Newcastle-based North and London-based Standard Club would join to create NorthStandard with a joint premium income of £612m ($800m) and assets of £1.5bn ($2bn).
Speaking to BusinessLive, North P&I CEO Paul Jennings said he was very confident the merger would happen and noted the proposal had been enthusiastically backed by ship operating customers, or members as they are known.
Read more: Income increases at North P&I despite challenges of pandemic
If approved by the mutuals' respective members, the merger is expected to be completed by next February and would make NorthStandard a similar size to its nearest rival.

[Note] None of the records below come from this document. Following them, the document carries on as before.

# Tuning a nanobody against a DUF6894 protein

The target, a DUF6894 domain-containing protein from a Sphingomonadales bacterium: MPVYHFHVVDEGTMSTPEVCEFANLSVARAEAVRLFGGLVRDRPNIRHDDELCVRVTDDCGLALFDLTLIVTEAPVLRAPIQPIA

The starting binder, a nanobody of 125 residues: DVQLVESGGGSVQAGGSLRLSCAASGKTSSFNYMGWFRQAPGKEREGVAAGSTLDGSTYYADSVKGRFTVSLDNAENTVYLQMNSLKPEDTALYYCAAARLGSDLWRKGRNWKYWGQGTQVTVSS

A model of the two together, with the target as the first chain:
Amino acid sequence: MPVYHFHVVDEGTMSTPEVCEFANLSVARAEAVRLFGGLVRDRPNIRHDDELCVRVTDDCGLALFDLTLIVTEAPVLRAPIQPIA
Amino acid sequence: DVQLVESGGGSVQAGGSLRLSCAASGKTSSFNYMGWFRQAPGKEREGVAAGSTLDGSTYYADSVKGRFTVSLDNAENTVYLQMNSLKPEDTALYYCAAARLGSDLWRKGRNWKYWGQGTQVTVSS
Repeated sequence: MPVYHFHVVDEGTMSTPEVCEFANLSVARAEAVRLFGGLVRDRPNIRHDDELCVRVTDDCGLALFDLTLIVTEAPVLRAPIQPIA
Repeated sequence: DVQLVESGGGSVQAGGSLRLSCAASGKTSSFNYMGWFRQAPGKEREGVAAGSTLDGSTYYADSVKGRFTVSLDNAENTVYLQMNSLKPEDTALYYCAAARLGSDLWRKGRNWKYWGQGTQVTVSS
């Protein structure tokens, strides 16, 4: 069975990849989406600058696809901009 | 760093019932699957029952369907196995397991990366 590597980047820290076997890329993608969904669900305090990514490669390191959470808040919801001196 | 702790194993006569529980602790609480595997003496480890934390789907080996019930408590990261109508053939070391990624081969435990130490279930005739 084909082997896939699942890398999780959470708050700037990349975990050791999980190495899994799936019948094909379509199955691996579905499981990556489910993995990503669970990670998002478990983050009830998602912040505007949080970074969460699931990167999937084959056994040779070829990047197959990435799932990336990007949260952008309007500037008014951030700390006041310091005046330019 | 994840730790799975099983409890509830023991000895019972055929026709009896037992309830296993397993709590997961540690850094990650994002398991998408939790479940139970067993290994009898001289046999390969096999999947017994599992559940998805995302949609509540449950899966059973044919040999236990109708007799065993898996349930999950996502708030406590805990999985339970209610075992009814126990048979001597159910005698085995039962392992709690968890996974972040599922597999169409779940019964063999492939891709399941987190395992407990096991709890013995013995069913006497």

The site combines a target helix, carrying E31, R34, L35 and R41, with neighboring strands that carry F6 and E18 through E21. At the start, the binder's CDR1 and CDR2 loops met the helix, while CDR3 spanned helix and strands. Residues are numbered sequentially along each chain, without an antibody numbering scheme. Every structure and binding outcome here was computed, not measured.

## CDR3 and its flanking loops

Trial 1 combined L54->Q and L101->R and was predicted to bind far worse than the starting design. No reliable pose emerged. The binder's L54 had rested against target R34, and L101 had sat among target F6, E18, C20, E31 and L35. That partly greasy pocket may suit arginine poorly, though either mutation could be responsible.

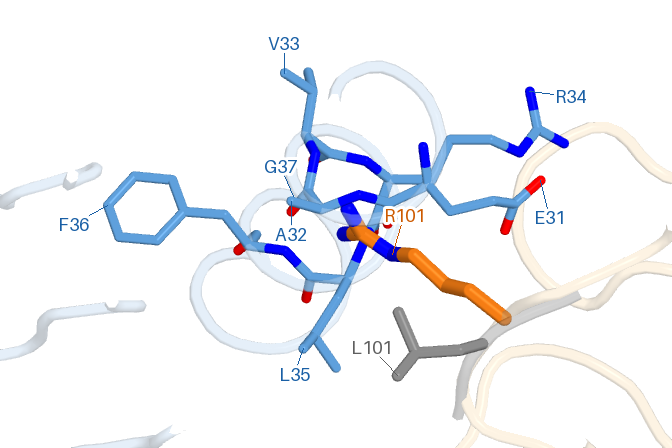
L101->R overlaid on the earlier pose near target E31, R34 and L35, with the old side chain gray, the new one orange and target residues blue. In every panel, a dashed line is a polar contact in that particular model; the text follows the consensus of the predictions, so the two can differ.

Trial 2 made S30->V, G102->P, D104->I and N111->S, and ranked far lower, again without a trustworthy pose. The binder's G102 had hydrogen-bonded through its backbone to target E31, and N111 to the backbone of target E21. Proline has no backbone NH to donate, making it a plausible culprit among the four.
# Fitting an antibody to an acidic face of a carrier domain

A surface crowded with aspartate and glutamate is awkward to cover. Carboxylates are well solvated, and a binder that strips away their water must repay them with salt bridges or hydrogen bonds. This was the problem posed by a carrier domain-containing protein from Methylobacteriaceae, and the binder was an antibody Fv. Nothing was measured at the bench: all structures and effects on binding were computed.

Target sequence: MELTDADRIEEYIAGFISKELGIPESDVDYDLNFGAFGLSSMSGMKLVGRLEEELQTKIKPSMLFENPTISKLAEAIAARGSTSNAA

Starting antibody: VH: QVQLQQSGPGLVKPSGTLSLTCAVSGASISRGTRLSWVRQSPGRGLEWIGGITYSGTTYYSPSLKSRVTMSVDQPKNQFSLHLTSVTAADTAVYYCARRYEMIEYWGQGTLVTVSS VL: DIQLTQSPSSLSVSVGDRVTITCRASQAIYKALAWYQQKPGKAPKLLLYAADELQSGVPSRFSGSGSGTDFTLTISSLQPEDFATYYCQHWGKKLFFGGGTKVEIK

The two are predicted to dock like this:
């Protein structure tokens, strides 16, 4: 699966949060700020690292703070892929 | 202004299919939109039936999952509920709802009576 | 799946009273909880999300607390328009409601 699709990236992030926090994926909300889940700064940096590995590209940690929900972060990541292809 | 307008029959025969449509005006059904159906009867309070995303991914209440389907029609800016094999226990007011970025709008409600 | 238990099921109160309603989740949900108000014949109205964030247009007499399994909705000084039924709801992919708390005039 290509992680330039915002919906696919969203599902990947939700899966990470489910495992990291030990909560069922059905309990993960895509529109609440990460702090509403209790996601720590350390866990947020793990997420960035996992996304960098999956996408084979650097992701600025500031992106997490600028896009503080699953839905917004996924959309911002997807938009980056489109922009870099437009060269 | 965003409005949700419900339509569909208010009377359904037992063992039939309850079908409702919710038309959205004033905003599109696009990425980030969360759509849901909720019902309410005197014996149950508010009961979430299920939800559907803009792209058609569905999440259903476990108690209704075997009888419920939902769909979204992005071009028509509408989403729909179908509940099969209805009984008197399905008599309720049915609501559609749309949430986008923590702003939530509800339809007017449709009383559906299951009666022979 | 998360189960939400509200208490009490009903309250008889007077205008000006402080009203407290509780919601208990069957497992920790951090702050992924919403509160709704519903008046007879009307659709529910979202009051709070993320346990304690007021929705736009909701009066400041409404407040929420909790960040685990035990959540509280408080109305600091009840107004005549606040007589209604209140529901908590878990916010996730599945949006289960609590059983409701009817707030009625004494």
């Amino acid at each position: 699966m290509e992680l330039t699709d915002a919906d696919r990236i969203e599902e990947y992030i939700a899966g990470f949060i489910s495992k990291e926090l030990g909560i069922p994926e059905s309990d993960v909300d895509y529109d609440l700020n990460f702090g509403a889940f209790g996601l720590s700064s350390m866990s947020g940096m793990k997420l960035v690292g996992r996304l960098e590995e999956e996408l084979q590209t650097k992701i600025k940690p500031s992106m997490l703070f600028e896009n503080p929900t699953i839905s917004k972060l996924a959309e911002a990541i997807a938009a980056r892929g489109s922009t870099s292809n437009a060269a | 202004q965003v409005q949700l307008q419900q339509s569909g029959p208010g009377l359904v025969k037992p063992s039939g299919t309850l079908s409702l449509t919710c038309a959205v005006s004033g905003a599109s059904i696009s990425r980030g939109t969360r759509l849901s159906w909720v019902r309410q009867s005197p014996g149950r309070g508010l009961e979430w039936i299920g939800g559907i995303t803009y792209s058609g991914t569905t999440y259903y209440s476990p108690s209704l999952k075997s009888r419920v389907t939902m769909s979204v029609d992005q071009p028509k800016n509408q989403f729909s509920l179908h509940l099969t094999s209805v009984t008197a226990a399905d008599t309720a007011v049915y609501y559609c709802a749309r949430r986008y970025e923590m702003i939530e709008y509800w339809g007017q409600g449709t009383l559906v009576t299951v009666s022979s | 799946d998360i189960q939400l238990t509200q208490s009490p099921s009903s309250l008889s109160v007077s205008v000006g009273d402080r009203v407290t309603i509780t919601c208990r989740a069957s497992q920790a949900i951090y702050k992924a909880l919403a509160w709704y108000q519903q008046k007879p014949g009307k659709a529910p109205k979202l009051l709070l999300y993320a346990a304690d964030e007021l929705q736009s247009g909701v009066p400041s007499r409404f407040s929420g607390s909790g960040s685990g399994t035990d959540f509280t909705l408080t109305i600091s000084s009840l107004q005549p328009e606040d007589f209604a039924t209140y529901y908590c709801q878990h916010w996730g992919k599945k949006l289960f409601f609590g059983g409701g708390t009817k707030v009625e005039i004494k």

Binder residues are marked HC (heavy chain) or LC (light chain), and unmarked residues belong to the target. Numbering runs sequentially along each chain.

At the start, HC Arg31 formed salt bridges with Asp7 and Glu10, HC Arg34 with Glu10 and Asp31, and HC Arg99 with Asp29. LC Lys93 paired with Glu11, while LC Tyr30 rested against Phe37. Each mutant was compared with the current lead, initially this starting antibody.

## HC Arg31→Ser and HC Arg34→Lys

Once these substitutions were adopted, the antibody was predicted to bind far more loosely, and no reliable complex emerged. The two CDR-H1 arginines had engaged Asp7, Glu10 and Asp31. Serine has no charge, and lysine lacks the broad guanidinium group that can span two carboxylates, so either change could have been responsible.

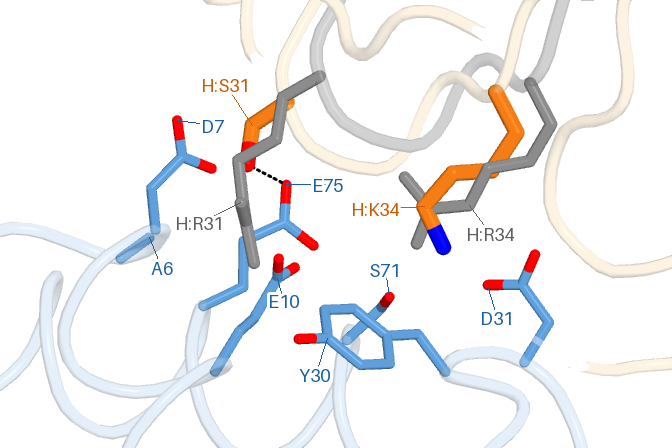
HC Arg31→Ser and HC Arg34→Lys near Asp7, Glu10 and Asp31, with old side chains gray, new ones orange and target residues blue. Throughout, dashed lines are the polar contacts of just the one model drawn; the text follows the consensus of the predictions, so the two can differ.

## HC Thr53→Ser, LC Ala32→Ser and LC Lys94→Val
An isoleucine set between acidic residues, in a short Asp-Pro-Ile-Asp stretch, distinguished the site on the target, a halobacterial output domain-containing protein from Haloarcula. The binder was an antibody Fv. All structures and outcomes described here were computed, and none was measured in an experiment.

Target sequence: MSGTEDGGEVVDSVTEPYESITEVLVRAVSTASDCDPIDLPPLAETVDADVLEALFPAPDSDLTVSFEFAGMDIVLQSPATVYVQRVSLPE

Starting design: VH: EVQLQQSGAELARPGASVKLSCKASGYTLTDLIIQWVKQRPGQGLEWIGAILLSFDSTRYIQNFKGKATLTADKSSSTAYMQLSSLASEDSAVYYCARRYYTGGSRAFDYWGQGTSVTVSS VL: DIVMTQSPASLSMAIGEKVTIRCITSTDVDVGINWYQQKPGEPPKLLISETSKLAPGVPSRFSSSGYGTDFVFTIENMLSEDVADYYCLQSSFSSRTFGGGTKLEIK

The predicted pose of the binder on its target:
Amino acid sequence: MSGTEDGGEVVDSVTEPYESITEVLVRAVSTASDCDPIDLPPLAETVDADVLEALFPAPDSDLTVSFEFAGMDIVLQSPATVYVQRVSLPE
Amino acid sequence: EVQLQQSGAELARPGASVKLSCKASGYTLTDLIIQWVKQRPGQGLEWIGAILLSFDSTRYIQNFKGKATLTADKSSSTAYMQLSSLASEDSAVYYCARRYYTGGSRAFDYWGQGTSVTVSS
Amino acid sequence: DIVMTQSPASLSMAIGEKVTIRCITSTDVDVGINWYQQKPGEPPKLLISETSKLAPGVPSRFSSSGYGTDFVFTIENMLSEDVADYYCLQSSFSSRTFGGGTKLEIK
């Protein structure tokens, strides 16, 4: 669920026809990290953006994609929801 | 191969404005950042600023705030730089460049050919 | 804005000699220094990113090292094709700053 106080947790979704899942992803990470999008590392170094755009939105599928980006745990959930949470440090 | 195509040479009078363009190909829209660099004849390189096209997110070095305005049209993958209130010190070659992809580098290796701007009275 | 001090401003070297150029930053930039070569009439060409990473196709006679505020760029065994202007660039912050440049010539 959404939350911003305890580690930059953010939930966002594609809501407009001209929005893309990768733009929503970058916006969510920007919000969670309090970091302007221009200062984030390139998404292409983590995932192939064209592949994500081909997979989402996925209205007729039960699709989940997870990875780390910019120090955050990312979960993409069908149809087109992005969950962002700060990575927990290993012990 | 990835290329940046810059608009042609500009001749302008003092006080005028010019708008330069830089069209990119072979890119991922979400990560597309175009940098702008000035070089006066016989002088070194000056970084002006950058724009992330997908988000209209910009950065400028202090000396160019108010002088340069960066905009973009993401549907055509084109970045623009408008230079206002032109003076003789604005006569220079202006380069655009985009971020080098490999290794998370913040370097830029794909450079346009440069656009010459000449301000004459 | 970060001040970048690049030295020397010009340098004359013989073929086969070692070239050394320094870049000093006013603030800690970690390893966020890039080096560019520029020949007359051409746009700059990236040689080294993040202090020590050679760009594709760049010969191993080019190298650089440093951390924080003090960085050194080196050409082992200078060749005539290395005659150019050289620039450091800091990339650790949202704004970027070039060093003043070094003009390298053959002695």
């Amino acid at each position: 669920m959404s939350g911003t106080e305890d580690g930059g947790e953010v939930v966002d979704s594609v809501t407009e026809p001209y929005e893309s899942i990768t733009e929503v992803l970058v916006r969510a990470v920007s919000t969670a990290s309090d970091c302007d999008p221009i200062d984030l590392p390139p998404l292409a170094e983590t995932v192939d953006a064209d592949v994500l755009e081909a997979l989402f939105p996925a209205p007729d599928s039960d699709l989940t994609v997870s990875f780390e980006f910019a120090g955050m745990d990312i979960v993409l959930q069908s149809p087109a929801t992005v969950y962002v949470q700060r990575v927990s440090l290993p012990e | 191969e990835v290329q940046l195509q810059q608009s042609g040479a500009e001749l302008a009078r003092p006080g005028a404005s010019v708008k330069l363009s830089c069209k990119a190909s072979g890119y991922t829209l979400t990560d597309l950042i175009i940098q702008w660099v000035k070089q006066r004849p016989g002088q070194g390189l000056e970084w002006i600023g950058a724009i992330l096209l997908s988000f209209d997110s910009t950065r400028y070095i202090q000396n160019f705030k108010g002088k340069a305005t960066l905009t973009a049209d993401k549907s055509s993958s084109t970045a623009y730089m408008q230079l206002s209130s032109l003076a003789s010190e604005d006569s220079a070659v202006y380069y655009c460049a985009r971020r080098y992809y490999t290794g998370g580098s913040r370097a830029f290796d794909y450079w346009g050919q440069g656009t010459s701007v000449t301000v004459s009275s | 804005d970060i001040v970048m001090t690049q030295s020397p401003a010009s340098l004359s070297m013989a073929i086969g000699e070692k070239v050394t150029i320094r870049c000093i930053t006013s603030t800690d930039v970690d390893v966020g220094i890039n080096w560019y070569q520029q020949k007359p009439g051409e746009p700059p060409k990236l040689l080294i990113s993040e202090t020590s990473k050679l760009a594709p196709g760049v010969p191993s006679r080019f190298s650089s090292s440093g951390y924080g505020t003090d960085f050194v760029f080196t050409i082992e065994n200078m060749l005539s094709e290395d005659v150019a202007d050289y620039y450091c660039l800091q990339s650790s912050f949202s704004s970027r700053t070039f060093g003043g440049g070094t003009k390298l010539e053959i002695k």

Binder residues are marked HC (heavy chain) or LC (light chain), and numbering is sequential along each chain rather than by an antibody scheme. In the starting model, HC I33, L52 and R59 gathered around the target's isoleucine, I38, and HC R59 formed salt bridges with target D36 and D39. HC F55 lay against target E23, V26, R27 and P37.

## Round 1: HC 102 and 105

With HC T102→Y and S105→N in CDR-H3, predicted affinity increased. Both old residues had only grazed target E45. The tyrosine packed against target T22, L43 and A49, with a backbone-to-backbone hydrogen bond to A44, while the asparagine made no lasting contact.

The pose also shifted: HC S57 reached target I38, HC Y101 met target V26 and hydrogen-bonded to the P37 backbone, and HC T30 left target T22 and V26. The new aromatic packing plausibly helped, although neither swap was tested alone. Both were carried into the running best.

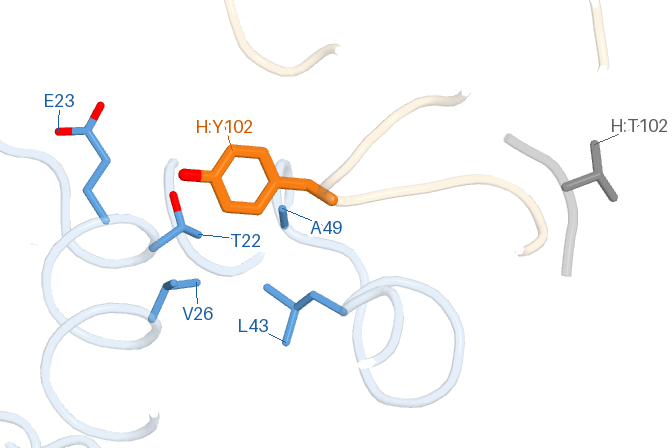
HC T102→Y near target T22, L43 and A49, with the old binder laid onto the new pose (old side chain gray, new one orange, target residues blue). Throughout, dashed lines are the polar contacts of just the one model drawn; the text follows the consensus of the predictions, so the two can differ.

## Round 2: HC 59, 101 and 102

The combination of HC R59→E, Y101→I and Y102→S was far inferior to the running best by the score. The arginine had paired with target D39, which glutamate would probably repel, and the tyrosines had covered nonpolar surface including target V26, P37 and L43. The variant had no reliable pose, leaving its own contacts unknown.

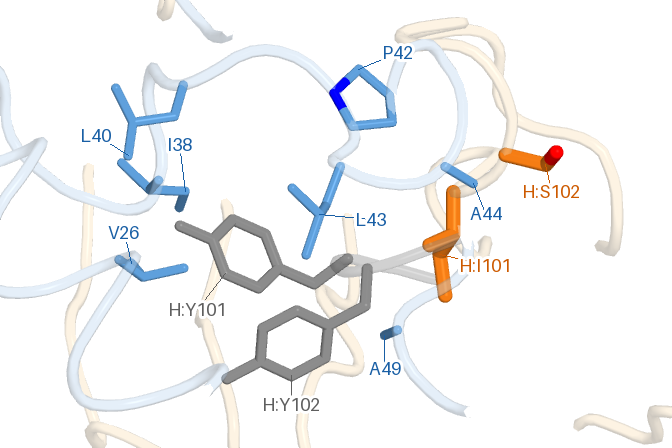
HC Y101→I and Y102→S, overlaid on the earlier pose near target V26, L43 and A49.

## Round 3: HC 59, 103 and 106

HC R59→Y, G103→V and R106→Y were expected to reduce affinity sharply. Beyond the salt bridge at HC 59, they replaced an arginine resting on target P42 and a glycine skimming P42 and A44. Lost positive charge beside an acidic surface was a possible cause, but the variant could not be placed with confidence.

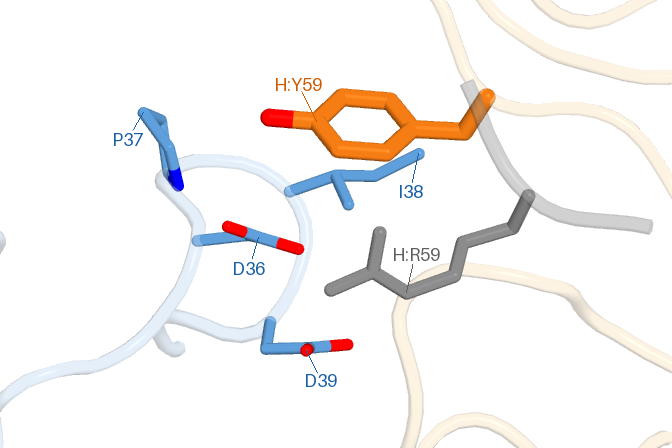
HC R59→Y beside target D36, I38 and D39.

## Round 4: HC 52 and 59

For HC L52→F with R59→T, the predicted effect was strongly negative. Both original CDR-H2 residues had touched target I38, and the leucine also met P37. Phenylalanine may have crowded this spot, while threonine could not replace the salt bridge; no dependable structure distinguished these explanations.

The business would have a combined 300 years of shared heritage and experience and would insure ships equivalent to 400m gross tonnage, around a fifth of the world's ocean-going vessels. It would have a combined workforce of 700.
Paul Jennings, CEO at North P&I said: “This is a real merger of equals. North and Standard Club have a shared outlook, a shared business strategy, and a strikingly similar culture, which makes this merger the natural next step in our evolution.
“There’s no doubt that the maritime industry is facing a number of challenges, from sustainability to digitalization, but by standing shoulder to shoulder, North and Standard Club are taking control of our destiny, creating one of the world’s leading and most influential P&I clubs.”
The proposal comes amid a backdrop of escalating claims costs in the maritime insurance market. North has been exposed to substantial claims arising from the Grande America and Golden Ray shipwrecks, worth an estimated £324m.
Geopolitical events including the war in Ukraine, sanctions and the residual impacts of the pandemic have also caused significant disruption in the maritime industry.
Mr Jennings said North counted a handful of Russian state fleet ships among its membership and that North continued to monitor the directive of sanctions while providing cover for lawful trade.
Speaking to BusinessLive he added: "The exciting thing about this merger is that neither company is in a distressed position where this needs to be done, so it's genuinely a merger of equals. I would say it's visionary in that sense because we know the challenges that are out there and the operating environment isn't going to get any easier and the larger scale will give us more protection from volatility.
"It also enables us to reduce costing in some of the regulatory areas where it's very expensive to run two regulated operations. We can use the capital in the business much more efficiently and we feel it puts us ahead of the curve - and change is coming very rapidly within shipping.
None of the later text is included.